(DATA begins)

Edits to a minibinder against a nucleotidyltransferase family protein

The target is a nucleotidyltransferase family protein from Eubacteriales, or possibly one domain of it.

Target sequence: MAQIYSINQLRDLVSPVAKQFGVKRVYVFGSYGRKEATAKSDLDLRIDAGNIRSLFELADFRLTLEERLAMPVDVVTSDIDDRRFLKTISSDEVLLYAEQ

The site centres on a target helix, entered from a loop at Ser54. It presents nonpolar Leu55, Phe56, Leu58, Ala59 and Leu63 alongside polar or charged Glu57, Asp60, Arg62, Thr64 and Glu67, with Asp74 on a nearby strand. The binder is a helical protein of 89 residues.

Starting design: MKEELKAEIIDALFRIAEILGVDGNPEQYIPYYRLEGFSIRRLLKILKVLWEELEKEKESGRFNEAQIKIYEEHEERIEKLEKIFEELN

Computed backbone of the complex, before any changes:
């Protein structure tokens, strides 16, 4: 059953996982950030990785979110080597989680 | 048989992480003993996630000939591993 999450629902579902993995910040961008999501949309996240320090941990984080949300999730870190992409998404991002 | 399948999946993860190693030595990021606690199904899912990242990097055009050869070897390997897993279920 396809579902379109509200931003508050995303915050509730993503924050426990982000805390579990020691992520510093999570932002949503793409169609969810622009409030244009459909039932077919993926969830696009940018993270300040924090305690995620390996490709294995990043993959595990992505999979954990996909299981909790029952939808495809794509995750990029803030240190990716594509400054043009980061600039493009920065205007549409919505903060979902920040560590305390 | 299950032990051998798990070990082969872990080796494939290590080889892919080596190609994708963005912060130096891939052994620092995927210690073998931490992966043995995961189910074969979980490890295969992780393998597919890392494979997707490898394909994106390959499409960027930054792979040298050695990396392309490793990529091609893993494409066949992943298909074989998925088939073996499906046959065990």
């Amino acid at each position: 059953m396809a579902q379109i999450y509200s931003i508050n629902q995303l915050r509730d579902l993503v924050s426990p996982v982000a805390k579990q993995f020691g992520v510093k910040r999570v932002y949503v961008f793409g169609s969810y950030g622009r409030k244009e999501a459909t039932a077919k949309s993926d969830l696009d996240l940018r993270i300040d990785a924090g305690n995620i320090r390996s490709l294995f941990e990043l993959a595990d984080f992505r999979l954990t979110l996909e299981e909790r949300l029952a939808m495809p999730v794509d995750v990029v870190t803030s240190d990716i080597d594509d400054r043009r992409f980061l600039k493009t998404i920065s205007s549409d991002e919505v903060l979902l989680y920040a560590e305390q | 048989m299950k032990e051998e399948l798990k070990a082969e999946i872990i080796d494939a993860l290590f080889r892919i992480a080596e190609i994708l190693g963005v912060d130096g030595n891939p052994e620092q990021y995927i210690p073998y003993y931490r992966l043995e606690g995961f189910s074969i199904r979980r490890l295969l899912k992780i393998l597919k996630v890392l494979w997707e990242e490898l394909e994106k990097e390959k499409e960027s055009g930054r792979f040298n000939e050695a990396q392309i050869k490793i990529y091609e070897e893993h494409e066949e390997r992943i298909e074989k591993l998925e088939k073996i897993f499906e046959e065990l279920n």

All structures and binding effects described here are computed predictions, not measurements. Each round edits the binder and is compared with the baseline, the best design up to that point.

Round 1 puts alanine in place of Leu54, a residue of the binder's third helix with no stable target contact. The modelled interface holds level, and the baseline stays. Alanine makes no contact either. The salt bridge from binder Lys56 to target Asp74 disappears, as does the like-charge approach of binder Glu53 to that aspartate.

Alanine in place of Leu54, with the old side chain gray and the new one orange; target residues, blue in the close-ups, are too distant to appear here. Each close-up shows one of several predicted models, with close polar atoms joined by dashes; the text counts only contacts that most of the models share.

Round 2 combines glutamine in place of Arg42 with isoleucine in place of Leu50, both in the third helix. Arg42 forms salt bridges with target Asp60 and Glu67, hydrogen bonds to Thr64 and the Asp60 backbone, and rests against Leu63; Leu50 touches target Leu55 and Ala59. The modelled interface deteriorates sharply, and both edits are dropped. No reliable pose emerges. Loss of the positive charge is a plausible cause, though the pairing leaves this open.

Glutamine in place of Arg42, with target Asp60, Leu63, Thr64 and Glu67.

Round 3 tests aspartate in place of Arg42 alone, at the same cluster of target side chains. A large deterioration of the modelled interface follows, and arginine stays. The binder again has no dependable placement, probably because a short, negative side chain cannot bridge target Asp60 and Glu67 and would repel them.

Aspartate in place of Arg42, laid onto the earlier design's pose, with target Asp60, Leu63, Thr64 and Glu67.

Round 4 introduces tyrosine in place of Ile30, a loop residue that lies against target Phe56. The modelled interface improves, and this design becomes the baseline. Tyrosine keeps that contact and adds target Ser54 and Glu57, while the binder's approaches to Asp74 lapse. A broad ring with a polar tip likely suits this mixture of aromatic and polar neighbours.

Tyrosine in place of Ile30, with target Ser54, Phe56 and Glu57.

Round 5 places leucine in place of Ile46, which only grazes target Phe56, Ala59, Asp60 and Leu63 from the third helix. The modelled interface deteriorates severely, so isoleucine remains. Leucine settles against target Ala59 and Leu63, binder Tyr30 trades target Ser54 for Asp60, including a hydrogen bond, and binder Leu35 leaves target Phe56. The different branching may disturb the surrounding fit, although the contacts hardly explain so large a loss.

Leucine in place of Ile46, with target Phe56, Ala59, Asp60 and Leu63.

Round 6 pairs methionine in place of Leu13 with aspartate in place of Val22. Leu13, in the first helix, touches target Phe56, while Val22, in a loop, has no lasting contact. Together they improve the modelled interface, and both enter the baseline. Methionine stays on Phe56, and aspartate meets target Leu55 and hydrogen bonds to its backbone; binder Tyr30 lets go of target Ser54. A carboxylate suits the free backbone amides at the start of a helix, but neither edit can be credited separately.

(DATA ends)
(DATA begins)

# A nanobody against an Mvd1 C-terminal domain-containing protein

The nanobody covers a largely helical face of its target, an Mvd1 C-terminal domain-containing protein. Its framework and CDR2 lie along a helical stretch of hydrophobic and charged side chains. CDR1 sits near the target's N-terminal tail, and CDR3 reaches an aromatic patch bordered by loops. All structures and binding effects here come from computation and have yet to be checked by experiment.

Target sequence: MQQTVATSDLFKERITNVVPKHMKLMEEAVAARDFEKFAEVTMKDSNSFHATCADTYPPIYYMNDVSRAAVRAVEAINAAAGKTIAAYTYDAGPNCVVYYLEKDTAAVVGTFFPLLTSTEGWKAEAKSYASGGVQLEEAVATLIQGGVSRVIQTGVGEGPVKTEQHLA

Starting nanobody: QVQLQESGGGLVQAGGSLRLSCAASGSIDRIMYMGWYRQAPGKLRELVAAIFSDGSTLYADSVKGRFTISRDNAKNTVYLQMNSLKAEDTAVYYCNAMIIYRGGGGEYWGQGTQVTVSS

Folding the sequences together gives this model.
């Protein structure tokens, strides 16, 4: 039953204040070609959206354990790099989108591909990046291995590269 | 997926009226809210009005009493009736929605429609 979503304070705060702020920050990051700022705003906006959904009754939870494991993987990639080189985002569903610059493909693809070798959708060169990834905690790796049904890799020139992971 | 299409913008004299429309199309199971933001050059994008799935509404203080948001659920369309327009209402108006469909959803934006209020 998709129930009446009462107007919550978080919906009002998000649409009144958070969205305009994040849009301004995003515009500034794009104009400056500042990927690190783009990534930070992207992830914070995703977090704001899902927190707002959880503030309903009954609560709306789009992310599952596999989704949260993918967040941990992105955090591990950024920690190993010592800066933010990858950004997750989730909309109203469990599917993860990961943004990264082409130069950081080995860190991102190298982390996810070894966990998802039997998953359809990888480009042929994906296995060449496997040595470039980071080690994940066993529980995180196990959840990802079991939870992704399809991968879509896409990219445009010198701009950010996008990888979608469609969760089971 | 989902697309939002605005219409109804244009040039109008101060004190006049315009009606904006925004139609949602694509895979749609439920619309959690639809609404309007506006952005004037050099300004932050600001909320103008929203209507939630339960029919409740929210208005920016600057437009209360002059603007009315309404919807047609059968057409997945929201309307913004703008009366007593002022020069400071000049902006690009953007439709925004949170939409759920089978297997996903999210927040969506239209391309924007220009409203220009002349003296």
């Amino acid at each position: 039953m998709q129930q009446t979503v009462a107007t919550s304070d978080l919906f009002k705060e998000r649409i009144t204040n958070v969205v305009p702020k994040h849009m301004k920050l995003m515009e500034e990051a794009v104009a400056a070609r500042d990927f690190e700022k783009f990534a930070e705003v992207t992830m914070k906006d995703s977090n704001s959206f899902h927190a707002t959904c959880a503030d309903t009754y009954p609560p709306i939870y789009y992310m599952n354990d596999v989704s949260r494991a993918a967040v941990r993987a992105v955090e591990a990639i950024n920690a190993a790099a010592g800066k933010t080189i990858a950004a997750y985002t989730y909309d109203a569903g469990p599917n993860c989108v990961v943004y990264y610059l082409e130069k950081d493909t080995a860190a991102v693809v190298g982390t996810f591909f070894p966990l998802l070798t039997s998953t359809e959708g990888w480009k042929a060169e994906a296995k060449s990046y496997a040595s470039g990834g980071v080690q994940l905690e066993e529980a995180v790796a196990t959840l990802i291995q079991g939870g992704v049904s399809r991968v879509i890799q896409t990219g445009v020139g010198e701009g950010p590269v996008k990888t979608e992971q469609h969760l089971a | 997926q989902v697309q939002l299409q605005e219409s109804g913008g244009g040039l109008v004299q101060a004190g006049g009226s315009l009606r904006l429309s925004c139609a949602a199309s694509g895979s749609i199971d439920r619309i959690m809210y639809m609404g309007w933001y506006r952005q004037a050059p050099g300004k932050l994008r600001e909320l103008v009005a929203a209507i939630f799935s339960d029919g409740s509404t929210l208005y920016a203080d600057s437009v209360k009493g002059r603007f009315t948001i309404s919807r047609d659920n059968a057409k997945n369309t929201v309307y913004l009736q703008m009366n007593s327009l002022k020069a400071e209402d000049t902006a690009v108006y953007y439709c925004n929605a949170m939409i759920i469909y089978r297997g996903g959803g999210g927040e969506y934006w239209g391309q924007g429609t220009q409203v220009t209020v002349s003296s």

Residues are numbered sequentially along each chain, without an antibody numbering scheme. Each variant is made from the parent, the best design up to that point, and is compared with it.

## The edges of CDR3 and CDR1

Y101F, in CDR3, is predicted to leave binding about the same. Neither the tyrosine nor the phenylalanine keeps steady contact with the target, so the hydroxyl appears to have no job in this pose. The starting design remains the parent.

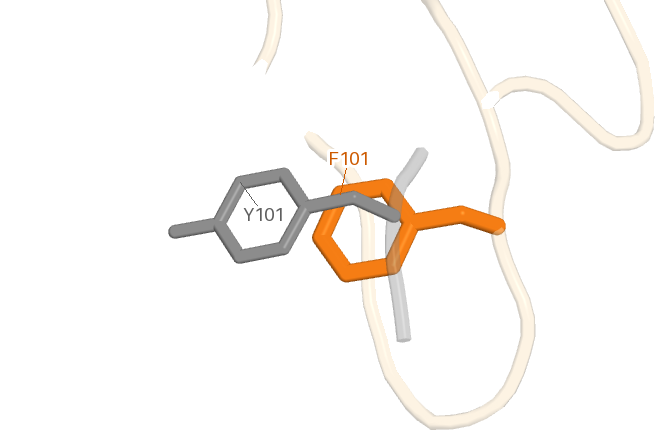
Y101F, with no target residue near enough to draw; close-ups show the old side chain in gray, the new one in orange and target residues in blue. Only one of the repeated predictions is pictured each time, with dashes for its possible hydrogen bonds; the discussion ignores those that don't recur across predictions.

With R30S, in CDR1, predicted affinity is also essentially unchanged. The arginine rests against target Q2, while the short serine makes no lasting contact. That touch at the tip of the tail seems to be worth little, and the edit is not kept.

(DATA ends)
(DATA begins)

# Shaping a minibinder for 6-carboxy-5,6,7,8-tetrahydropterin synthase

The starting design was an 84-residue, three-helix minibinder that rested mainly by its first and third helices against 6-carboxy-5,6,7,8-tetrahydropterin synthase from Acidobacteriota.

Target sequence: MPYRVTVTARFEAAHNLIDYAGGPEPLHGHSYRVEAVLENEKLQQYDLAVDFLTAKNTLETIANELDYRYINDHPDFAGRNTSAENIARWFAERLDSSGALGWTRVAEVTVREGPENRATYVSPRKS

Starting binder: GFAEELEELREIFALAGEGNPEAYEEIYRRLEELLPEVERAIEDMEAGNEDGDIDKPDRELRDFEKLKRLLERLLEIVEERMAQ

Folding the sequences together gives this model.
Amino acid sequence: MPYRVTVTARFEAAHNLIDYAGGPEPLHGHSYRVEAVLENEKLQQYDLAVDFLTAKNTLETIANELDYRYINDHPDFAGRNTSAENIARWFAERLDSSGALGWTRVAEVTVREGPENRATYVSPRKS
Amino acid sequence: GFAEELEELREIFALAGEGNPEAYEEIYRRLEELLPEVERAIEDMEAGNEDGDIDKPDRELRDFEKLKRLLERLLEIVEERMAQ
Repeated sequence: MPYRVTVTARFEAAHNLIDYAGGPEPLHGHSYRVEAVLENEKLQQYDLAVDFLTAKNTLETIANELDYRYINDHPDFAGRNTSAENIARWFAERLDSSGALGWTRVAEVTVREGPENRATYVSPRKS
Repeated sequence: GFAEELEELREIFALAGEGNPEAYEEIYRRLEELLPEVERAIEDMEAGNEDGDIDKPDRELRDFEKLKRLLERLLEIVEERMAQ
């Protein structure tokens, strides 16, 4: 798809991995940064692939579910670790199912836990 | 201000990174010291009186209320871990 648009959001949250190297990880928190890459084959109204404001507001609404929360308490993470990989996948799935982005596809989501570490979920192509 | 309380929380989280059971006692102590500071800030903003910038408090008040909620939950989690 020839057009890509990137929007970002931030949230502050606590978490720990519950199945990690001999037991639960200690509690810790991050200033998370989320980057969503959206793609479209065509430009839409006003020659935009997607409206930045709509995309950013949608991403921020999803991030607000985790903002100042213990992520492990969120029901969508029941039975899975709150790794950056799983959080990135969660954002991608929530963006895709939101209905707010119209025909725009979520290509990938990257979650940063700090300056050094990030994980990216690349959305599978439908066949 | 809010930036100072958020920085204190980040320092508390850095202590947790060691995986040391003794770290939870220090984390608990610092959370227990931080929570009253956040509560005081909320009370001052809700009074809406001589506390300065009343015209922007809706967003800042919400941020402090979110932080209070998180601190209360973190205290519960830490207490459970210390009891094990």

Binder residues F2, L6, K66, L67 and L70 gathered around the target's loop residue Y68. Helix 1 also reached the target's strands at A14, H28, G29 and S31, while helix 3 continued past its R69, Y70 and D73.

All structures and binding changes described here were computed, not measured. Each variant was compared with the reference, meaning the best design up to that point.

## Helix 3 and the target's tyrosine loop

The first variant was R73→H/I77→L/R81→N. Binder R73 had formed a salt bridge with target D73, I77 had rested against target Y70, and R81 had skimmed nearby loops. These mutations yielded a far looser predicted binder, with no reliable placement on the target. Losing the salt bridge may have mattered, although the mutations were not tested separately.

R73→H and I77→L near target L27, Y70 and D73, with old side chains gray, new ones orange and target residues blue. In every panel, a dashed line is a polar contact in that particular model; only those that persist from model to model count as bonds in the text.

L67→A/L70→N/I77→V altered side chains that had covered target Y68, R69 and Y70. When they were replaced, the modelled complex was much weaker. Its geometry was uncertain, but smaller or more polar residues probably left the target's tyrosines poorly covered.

(DATA ends)

Reply with the number of lines in the data above that contain "text", and with nothing else.

2